A computer technician at the Alaska Department of Revenue deleted applicant information for an oil-funded sales account — one of state residents' biggest perks.
While reformatting the disk drive during a routine maintenance check, the technician mistakenly reformatted the backup drive as well and, suddenly, all the data disappeared.
A third line of defense — backup tapes that are updated nightly — were unreadable.
"Nobody panicked, but we instantly went into planning for the worst-case scenario," said Permanent Fund Dividend Division Director Amy Skow, about the computer foul-up in July that ended up costing the department more than $200,000.
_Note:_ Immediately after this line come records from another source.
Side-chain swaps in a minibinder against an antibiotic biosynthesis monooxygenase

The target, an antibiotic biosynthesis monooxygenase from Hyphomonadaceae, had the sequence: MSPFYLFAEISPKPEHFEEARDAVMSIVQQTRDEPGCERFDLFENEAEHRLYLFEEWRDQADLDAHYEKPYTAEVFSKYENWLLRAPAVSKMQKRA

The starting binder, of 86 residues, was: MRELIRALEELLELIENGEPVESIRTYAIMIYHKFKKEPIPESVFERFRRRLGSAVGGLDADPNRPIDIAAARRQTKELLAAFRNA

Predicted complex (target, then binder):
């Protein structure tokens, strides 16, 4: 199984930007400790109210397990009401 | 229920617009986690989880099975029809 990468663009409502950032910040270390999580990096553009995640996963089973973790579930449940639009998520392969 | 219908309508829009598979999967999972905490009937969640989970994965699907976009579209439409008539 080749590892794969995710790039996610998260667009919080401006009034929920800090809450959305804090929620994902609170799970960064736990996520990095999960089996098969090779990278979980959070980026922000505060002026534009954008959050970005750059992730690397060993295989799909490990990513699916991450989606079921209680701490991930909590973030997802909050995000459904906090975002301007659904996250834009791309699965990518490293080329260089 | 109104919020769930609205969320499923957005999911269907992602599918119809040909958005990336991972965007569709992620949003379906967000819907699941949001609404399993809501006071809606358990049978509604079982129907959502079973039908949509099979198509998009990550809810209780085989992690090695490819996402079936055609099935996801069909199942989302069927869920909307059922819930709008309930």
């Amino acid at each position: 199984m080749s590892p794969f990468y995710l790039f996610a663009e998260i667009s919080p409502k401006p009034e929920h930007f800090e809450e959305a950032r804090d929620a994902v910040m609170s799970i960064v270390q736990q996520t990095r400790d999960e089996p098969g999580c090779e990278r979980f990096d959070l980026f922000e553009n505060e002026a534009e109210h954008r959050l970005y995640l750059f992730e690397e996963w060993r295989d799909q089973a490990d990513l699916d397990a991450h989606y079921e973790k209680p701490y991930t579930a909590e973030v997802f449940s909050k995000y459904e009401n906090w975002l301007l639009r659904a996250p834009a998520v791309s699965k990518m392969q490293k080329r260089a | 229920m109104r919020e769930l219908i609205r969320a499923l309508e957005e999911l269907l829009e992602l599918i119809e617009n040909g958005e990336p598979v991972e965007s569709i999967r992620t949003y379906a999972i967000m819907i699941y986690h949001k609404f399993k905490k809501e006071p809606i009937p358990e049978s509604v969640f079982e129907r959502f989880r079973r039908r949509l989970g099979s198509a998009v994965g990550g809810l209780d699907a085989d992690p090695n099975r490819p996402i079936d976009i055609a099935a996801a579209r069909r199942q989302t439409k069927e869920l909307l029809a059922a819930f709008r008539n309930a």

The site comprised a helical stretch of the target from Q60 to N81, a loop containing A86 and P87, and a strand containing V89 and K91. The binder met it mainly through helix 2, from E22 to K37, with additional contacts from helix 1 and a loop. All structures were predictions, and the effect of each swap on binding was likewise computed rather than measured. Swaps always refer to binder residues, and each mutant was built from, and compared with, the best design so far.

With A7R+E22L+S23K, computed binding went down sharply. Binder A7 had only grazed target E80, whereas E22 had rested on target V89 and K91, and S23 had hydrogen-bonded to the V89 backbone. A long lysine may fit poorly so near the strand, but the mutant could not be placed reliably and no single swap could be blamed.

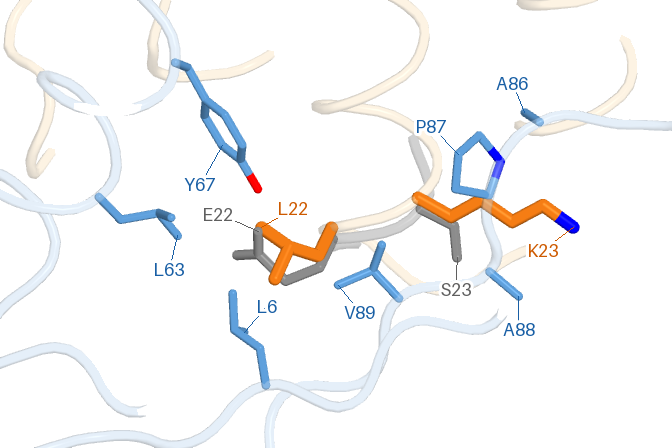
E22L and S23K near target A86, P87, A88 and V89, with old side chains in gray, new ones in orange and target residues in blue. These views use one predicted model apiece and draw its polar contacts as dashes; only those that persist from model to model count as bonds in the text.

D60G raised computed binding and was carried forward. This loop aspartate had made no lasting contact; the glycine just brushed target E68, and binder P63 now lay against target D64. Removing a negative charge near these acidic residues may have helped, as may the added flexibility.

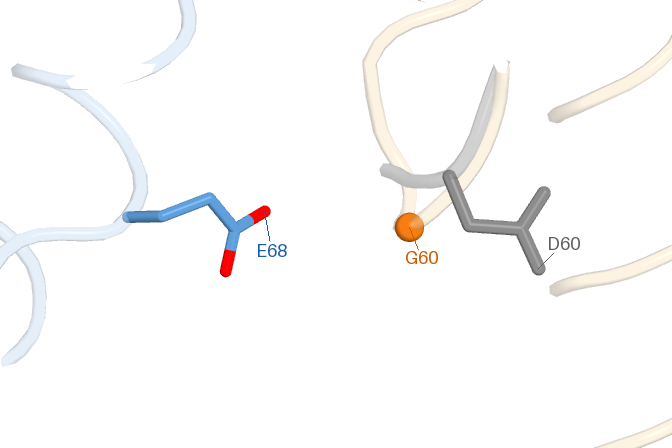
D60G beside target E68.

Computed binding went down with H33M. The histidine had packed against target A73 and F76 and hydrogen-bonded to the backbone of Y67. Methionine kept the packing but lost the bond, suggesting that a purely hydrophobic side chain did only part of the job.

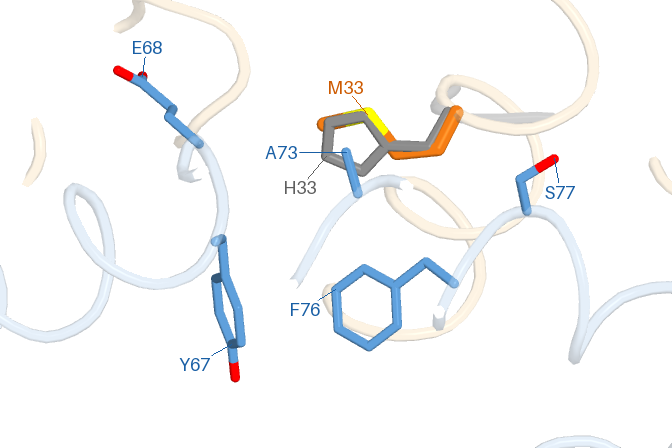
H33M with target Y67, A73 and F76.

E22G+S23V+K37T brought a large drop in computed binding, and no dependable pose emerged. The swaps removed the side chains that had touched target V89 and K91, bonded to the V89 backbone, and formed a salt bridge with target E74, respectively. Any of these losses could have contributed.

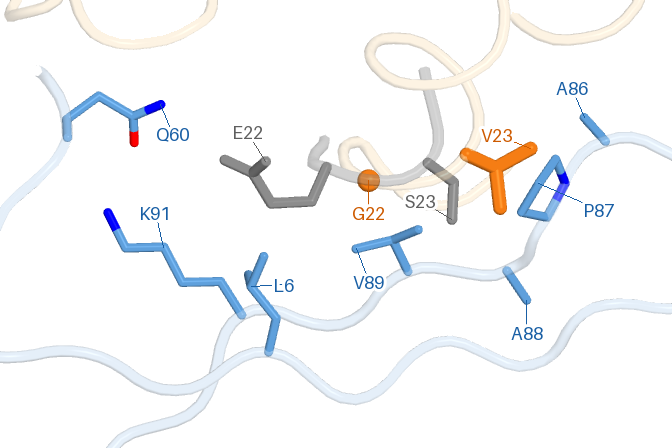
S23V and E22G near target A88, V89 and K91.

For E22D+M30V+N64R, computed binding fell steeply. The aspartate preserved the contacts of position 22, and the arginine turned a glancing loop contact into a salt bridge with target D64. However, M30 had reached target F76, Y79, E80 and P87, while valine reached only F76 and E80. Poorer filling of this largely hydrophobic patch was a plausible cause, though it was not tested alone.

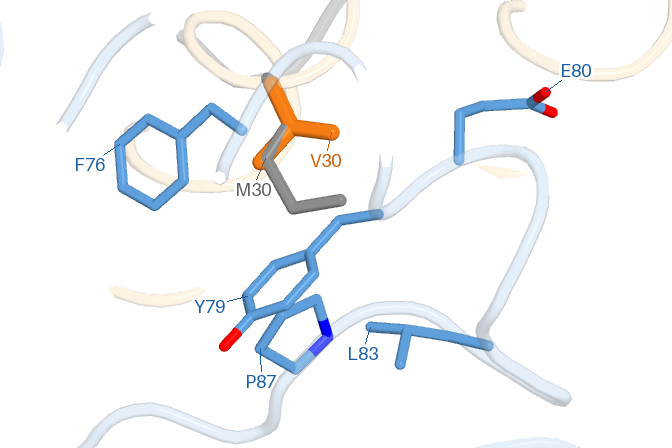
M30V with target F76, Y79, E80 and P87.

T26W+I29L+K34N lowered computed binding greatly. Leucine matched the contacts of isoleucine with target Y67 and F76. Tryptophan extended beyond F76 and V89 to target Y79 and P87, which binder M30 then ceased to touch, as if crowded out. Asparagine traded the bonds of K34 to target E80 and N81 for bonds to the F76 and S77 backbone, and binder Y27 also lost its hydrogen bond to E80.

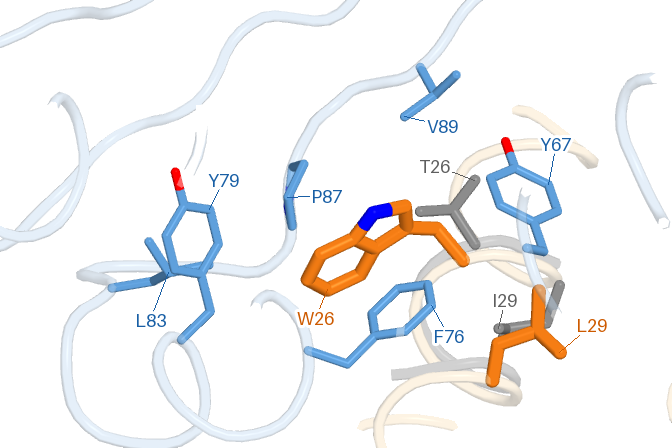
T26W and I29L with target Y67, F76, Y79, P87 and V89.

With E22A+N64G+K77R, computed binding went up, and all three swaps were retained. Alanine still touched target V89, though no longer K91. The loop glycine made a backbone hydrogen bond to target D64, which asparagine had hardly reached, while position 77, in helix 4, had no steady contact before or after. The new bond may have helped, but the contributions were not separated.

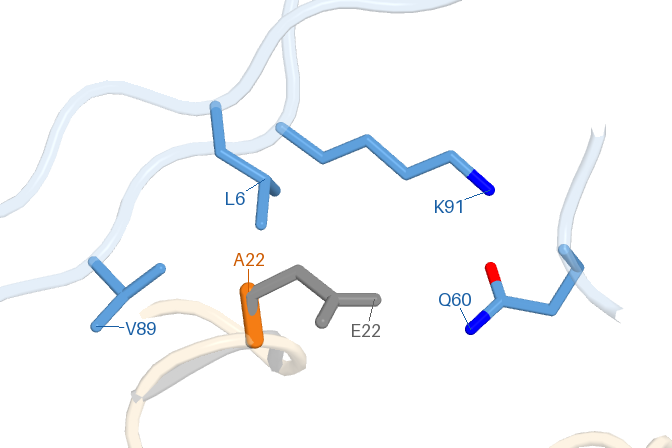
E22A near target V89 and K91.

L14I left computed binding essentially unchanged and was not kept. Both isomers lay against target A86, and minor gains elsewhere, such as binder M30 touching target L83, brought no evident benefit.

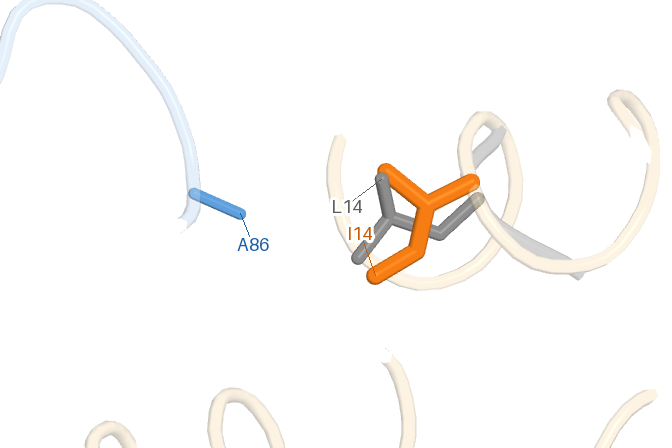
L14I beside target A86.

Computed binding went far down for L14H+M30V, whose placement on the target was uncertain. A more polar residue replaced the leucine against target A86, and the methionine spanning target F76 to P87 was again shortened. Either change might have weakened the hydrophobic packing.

Nine months worth of information concerning the yearly payout from the Alaska Permanent Fund was gone: some 800,000 electronic images that had been painstakingly scanned into the system months earlier, the 2006 paper applications that people had either mailed in or filed over the counter, and supporting documentation such as birth certificates and proof of residence.
The only backup was the paperwork itself — stored in more than 300 cardboard boxes.
"We had to bring that paper back to the scanning room, and send it through again, and quality control it, and then you have to have a way to link that paper to that person's file," said Skow.
Staff working overtime and weekends re-entered the lost data into the system by the end of August.
Last October and November, they met their obligation to the public and a majority of the estimated 600,000 payments for last year's $1,106.96 individual dividends went out on schedule.
Former Revenue Commissioner Bill Corbus said no one was blamed in the incident.
"Everybody felt very bad about it and we all learned a lesson. There was no witch hunt," said Corbus.
According to department staff, they now have a proven and regularly tested backup and restore procedure.